Weissenbacher Stephanie, Traidl-Hoffmann Claudia, Eyerich Kilian, Katzer Kerstin, Braeutigam Matthias, Loeffler Helena, Hofmann Heidelore, Behrendt Heidrun, Ring Johannes, Darsow Ulf
Department of Dermatology and Allergy Biederstein, Technical University, Munich, Germany.
Int Arch Allergy Immunol. 2006;140(3):239-44. doi: 10.1159/000093249. Epub 2006 May 10.
In a subgroup of patients with atopic eczema (AE), aeroallergens are relevant eliciting factors. The atopy patch test (APT) was proposed as inflammation model for AE.

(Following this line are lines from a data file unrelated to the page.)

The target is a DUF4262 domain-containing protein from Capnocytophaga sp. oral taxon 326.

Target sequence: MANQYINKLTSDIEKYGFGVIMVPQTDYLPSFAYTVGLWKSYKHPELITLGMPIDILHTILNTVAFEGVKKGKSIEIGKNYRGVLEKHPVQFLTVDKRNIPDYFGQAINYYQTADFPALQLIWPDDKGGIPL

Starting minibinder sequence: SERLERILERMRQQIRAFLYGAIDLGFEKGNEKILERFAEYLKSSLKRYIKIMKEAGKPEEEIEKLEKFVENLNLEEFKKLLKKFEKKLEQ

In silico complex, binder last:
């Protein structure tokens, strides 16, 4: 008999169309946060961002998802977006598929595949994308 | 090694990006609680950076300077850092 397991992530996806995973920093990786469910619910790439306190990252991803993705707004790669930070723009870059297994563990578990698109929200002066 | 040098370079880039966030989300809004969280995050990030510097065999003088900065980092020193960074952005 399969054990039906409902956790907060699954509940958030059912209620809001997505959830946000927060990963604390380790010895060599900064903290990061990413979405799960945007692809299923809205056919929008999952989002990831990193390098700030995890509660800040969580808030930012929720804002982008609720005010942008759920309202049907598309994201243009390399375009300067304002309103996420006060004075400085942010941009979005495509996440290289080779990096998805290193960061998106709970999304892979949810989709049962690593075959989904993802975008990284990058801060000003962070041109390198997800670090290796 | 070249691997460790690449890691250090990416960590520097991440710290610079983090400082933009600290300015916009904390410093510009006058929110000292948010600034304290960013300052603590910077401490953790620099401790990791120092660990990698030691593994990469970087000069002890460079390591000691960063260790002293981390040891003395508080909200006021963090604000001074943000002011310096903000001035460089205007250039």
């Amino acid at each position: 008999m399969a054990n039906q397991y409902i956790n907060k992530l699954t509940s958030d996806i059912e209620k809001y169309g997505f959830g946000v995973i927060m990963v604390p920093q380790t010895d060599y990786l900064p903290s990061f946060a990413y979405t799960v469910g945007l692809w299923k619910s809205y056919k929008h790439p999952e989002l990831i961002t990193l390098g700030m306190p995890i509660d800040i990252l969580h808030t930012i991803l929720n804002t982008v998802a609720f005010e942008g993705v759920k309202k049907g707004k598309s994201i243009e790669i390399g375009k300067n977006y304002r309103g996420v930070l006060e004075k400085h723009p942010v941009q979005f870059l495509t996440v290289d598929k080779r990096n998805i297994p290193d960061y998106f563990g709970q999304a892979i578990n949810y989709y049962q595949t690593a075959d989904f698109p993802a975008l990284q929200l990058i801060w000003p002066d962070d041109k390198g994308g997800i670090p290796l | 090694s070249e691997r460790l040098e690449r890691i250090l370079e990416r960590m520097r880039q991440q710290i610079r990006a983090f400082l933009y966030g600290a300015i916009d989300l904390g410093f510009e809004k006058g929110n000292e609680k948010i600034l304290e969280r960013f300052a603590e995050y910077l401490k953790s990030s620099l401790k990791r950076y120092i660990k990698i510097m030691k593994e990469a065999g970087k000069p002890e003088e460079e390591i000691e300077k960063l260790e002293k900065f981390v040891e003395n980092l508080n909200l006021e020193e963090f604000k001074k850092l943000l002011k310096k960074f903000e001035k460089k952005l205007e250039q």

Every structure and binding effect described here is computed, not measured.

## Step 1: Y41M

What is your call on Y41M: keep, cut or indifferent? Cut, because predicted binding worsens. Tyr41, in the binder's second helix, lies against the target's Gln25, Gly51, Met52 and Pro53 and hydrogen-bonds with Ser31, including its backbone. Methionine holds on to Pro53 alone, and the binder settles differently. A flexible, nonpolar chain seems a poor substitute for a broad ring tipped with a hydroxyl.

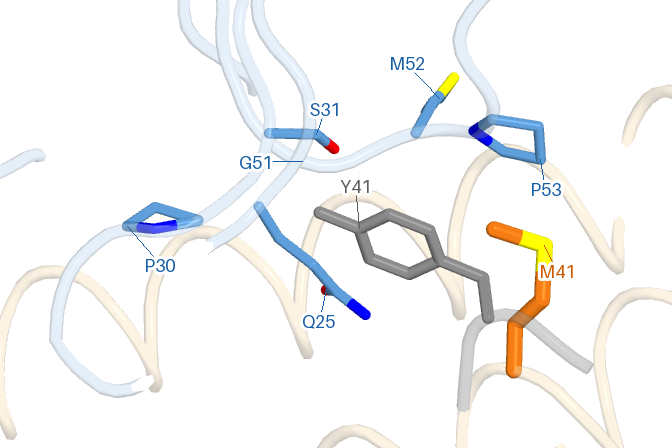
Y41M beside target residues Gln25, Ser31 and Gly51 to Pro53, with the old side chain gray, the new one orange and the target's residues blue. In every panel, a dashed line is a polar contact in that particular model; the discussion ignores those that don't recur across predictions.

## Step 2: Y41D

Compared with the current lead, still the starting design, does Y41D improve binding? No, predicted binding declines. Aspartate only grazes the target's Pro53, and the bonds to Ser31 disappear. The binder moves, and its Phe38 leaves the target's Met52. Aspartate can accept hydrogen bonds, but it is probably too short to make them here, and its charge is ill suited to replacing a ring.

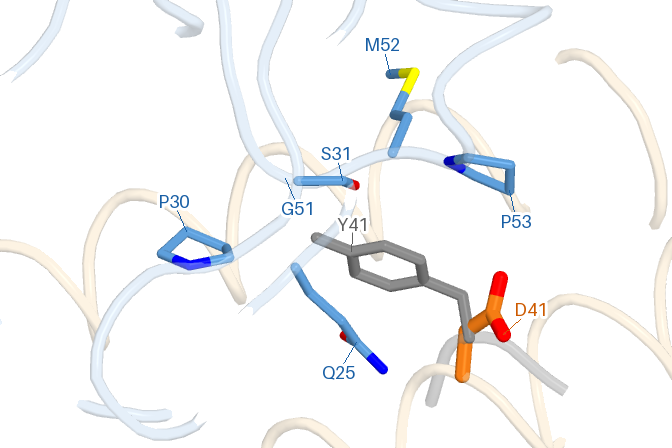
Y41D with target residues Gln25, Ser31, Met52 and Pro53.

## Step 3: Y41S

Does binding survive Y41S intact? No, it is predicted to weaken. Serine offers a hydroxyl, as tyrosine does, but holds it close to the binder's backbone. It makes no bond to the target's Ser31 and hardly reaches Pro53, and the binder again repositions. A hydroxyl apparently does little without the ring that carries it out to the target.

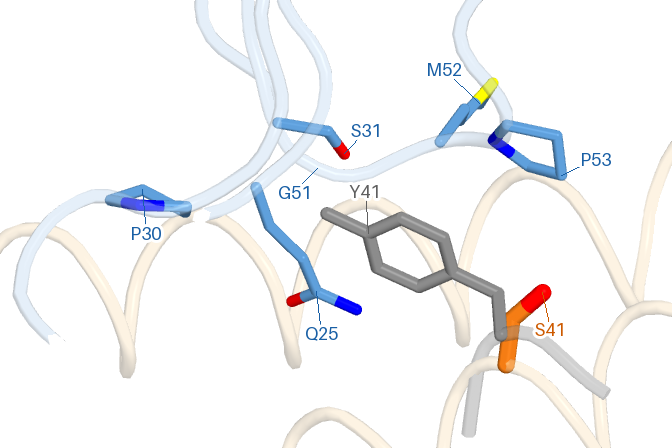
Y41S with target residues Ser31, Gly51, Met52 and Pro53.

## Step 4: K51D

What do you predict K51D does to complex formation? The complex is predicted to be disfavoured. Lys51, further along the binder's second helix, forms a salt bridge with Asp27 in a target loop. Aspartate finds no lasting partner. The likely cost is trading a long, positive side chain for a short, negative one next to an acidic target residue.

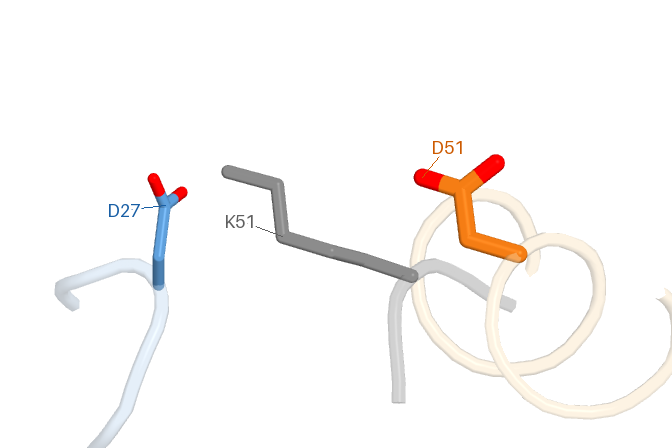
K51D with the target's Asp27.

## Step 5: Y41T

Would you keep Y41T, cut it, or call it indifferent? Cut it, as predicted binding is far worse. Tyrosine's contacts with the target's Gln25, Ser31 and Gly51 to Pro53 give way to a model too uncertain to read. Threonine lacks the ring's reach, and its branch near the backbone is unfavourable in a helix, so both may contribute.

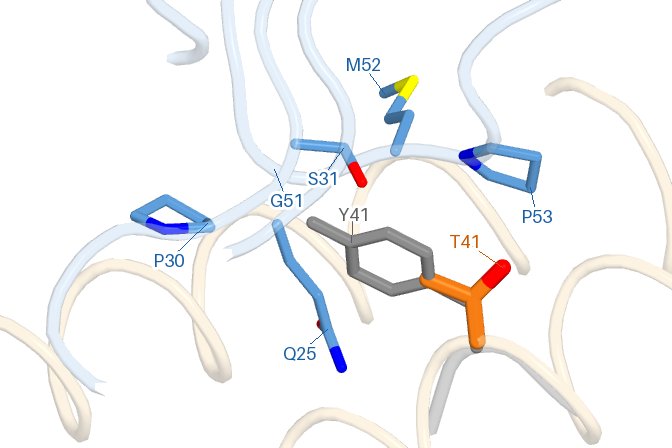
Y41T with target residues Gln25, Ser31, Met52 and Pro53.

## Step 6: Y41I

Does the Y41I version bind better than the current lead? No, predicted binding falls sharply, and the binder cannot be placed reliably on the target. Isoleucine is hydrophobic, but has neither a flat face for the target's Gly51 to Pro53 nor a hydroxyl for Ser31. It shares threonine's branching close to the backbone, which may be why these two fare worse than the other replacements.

It was the aim of this study to investigate the effect of pretreatment with 1% pimecrolimus cream (Elidel) on the APT and skin prick test (SPT).
In a randomized, controlled, double-blind study, 20 patients with AE and positive SPT and APT screening reaction to house dust mite Dermatophagoides pteronyssinus, cat dander, grass or birch pollen were enrolled (age 20 +/- 11 years, 55% males). For 2 weeks, patients twice daily applied pimecrolimus and vehicle control to marked fields on their backs and forearms. Then, APT was performed (200 index of reactivity/g extracts in petrolatum; Stallergènes, France) on both fields on the back and SPT was performed on the pretreated forearms.
Including only patients with different readings (n = 13), stronger APT suppression of at least 1 ETFAD (European Task Force on Atopic Dermatitis) grade in the pimecrolimus area versus intraindividual control was observed in 10 of these patients after 48 and 72 h (p < 0.05; 90% CI 50.5-93.4). Including all 20 subjects, the analysis still showed a borderline significance compared with the vehicle (p = 0.0564). SPT with histamine and aeroallergens showed a median 7.5-10% reduction in actively pretreated areas (p = 0.086). Immunohistochemical analysis in 2 patients revealed an induction of interferon-gamma in primecrolimus-pretreated skin.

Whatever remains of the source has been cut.